- Solwhit and jockey Davy Russell at the 2009 WBX Fighting Fifth Hurdle
- Sire: Solon
- Grandsire: Local Suitor
- Dam: Toowhit Towhee
- Damsire: Lucky North
- Sex: Gelding
- Foaled: 2004
- Country: France
- Colour: Bay
- Breeder: Haras de Preaux
- Owner: Top Of The Hill Syndicate
- Trainer: Charles Byrnes
- Earnings: £893,378

Major wins
- Aintree Hurdle (2009) Punchestown Champion Hurdle (2009) Morgiana Hurdle (2009, 2010) December Festival Hurdle (2009) Irish Champion Hurdle (2010) World Hurdle (2013) Liverpool Hurdle (2013)

= Solwhit =

French-bred Thoroughbred racehorse

Solwhit (foaled on April 17, 2004 in France) was a French-bred, Irish-trained thoroughbred racehorse. A specialist hurdler, he competed in National Hunt races. He died on 7 November 2014 following a fall whilst schooling in Tipperary.

==Background==
Solwhit was sired by the German stallion Solon out of the mare. Toowhit Towhee. He was owned by the Top Of The Hill Syndicate, bought by bloodstock agent Sean Tiernan and was trained by Charles Byrnes. Throughout his time as a racehorse, he had been predominantly ridden by Davy Russell.

==Racing career==
Solwhit started racing as a three-year-old in September 2007 when he was entered into the Prix De Belleville, finishing well off the lead.
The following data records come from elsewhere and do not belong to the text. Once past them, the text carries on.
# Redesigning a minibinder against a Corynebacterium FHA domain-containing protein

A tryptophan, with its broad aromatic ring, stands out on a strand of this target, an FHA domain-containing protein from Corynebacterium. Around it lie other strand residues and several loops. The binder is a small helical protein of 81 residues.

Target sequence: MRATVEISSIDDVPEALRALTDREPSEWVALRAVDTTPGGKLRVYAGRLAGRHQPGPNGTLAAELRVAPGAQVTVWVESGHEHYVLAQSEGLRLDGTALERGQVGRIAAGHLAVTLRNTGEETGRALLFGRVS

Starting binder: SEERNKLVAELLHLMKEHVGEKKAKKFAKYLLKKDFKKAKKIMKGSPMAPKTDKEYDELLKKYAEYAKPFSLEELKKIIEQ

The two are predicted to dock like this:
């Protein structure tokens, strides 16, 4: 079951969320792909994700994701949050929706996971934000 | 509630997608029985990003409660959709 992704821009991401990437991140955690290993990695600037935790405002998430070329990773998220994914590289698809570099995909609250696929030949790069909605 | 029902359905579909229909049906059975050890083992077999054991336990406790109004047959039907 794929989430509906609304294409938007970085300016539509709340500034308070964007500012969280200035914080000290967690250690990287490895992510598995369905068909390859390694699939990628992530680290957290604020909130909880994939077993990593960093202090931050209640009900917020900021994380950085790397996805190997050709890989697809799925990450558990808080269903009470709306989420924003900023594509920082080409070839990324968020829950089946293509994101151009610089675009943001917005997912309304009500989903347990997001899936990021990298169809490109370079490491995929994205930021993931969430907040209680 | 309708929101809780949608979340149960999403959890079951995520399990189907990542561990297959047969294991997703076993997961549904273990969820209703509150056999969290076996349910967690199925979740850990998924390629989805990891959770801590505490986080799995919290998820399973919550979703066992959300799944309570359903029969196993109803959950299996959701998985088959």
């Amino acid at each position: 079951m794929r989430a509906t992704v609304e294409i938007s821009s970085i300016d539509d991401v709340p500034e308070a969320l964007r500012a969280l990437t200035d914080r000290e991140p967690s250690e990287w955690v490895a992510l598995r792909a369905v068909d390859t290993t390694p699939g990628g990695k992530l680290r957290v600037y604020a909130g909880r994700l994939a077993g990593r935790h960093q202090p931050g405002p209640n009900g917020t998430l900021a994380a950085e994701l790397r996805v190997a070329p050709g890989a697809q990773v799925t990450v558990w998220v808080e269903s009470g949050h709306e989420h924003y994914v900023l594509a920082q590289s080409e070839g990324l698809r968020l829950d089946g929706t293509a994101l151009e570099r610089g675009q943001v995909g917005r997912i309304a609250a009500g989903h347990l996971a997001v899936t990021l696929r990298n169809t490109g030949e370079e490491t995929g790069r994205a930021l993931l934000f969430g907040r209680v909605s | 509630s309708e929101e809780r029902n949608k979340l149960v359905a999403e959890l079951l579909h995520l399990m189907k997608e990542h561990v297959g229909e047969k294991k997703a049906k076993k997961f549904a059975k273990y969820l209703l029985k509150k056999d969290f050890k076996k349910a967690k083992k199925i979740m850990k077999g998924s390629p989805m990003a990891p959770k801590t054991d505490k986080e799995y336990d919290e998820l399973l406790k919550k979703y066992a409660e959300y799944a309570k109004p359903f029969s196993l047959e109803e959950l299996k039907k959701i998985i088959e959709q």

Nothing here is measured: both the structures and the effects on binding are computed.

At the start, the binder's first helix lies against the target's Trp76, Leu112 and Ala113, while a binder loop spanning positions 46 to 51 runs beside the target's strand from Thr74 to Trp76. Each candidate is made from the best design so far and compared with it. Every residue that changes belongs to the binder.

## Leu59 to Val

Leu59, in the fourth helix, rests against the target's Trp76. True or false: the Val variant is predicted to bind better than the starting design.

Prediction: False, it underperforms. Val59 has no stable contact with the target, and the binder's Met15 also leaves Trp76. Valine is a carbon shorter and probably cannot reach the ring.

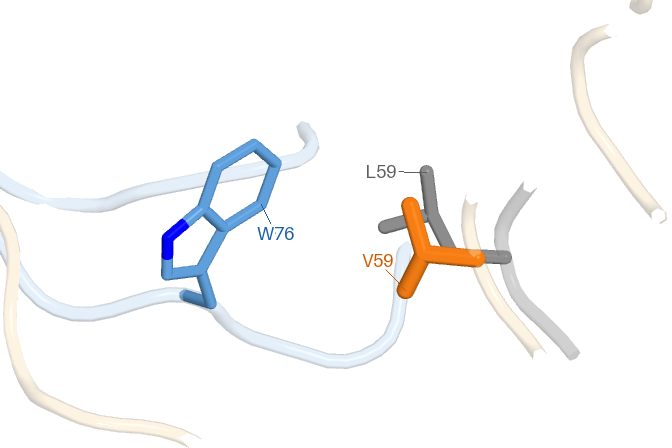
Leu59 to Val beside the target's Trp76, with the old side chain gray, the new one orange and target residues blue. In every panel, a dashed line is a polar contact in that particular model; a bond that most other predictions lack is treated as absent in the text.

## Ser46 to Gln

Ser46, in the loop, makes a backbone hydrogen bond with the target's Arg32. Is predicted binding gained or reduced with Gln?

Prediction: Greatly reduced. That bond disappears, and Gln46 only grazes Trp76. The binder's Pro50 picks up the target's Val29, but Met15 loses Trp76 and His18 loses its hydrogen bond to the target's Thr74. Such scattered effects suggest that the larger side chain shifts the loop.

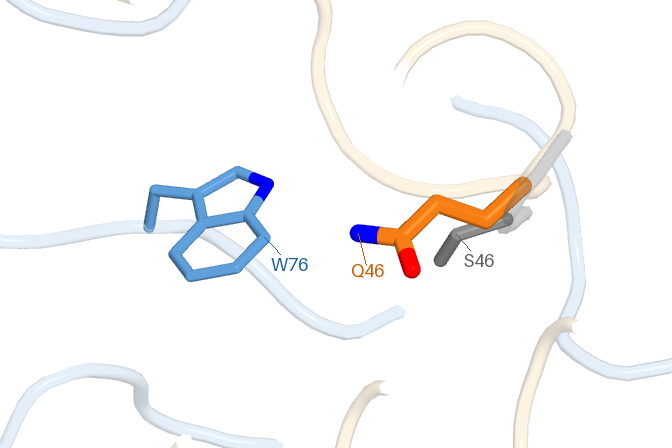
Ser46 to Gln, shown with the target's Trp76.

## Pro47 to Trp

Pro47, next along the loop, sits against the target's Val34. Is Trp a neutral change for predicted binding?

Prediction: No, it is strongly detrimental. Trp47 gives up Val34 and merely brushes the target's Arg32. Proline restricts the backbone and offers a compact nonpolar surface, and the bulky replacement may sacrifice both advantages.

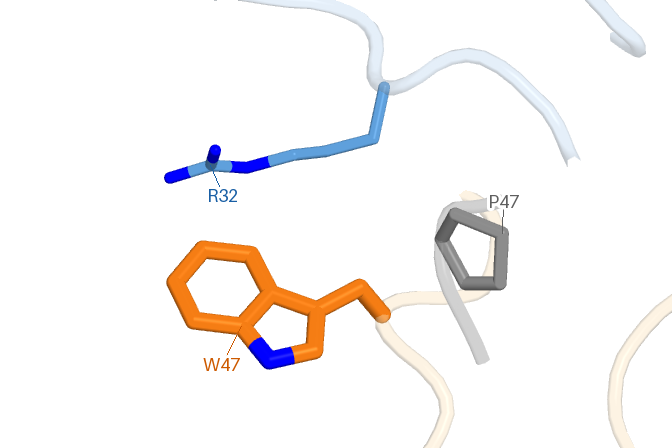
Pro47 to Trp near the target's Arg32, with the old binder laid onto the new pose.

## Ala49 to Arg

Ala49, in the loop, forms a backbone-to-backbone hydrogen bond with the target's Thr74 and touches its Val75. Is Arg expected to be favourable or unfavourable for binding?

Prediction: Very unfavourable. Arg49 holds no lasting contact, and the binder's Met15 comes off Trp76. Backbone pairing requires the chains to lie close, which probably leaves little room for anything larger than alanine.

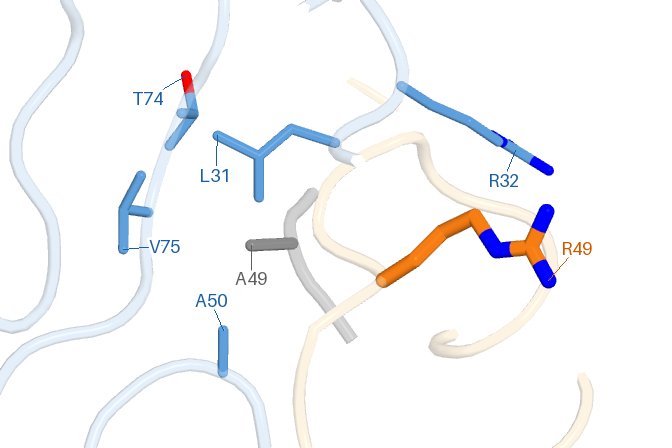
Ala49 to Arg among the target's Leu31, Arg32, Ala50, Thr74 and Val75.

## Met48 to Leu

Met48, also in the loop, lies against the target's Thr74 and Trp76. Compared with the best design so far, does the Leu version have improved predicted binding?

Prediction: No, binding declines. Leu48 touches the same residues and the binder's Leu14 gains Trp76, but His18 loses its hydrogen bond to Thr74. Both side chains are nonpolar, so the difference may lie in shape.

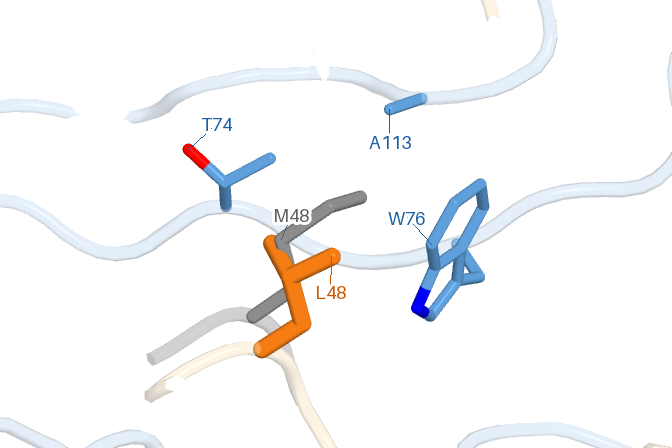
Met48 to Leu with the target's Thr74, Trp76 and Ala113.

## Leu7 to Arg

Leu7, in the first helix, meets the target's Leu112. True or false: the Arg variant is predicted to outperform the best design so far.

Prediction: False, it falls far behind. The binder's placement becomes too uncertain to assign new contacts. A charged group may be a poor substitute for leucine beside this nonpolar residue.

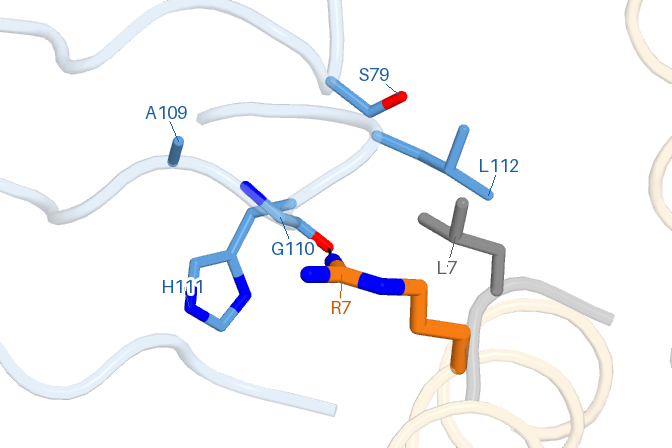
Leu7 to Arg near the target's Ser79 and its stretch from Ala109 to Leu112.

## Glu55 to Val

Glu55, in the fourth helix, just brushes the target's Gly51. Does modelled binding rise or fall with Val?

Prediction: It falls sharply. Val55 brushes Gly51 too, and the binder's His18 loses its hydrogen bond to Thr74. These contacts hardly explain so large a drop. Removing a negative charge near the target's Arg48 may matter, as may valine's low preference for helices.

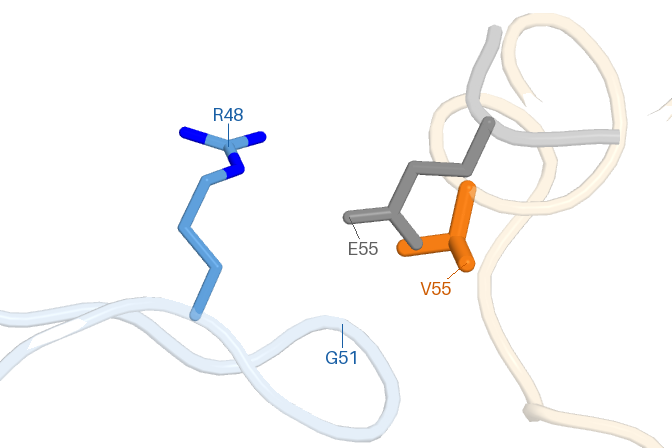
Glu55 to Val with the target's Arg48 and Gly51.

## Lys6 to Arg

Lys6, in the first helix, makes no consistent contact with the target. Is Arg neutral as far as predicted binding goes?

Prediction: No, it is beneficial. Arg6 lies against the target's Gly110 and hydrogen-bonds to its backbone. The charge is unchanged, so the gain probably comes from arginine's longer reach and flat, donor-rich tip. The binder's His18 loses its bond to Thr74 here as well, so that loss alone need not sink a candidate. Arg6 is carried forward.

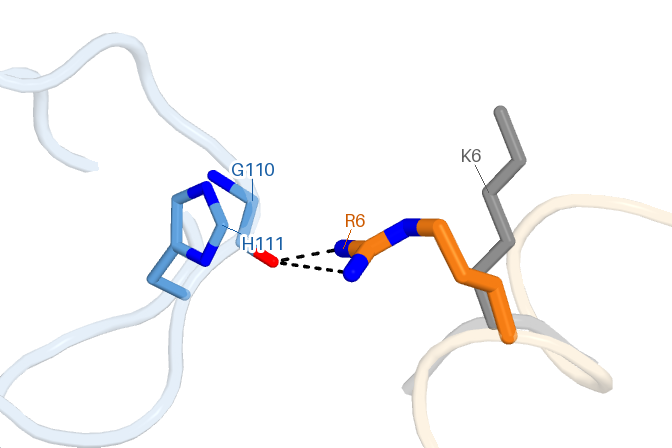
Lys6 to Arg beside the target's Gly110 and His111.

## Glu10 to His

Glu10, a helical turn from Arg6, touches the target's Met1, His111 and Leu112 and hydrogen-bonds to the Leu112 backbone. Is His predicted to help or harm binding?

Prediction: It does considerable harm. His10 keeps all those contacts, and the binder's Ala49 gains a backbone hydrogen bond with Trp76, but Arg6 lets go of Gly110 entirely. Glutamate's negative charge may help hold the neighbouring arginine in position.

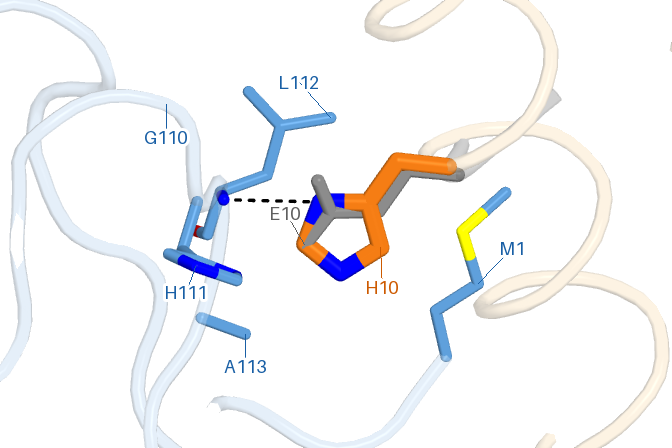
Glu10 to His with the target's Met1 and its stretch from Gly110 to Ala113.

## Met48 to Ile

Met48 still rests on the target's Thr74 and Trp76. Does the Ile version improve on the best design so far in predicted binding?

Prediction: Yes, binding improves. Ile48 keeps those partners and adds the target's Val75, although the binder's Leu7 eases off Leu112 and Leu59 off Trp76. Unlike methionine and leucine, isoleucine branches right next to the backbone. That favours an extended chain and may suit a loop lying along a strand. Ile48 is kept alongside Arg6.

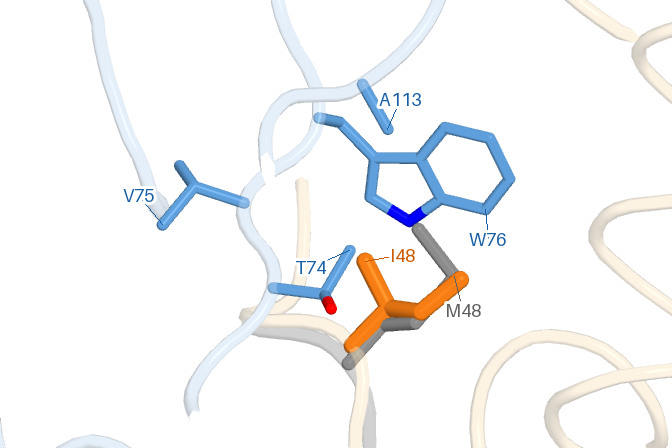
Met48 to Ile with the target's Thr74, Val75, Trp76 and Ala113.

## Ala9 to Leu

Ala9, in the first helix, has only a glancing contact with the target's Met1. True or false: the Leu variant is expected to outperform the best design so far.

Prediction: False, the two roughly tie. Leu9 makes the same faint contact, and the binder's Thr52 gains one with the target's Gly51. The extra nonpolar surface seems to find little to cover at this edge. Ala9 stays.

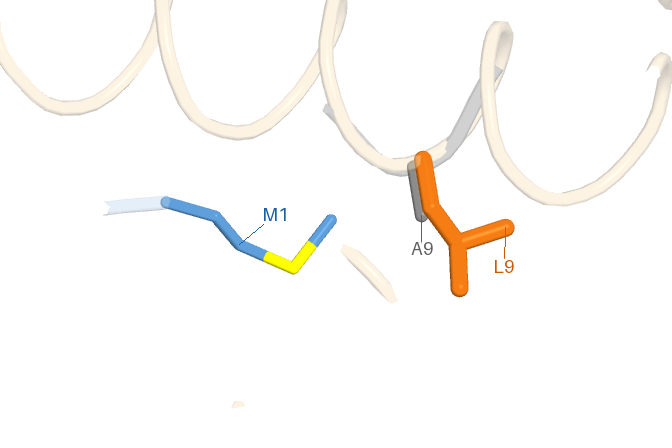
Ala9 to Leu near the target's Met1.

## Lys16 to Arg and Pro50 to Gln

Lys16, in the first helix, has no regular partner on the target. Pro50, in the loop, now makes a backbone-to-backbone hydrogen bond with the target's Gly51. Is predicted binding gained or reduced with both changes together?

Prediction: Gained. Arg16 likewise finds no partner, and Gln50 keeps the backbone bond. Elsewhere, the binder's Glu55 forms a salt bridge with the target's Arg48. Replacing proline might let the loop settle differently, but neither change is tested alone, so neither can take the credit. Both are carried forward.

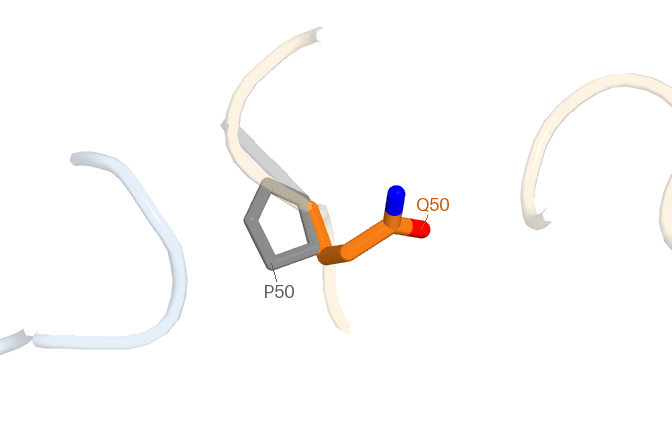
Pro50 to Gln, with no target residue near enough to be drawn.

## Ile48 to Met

His first ever win came in his second race, the Prix Verdi Hurdle in November 2007 in which he bested a field of 19 for the victory. Solwhit’s first major victory came in February 2009 when he won the Red Mills Trial Hurdle at Gowran Park in County Kilkenny, Ireland, a Grade 2 National Hunt race. In that race, he defeated Jazz Messenger by 3.5 lengths for the victory.

Solwhit's first Grade I win came in April 2009 in the Aintree Hurdle at Aintree Racecourse in Merseyside, England. In that race, he defeated a field of 16 and held off Fiveforthree by just a half of a length for the victory. In his very next race, Solwhit won the 2009 Punchestown Champion Hurdle at Punchestown Racecourse in Naas, County Kildare, Ireland.

Solwhit’s success at the end of the 2008-2009 racing season carried over into the 2009-2010 season when he won his third Grade 1 race, the Dobbins & Madigans at Punchestown Hurdle at Punchestown Racecourse in November 2009 followed by the December Festival Hurdle at Leopardstown Racecourse in Leopardstown, County Dublin. En route to the December victory, Solwhit defeated Sublimity by two lengths. His fifth Grade 1 victory game in January 2010 when he won the Irish Champion Hurdle, also held at Leopardstown Racecourse. There, he defeated a field of seven, including Sublimity and Celestial Halo. Solwhit added a sixth Grade 1 victory when taking a second victory in the Dobbins & Madigans Hurdle in November 2010. In his three remaining races of the 2010/2011 season, Solwhit finished second to Hurricane Fly in the Hatton's Grace Hurdle, December Festival Hurdle and Irish Champion Hurdle.

After a break of almost two years, Solwhit returned to finish second to Bog Warrior at Punchestown in December 2012. In January 2013 he recorded his first win since November 2010 when winning the Limestone Lad Hurdle at Naas. On 14 March 2013, the gelding was sent to the Cheltenham Festival to contest the World Hurdle and started at odds of 17/2 in a field of thirteen runners. Ridden by Paul Carberry, he was held up in the early stages before moving up towards the leaders in the straight. He took the lead on the run-in and won by two and a half lengths from Celestial Halo. On 6 April Solwhit won the Liverpool Hurdle, beating Holywell by three lengths.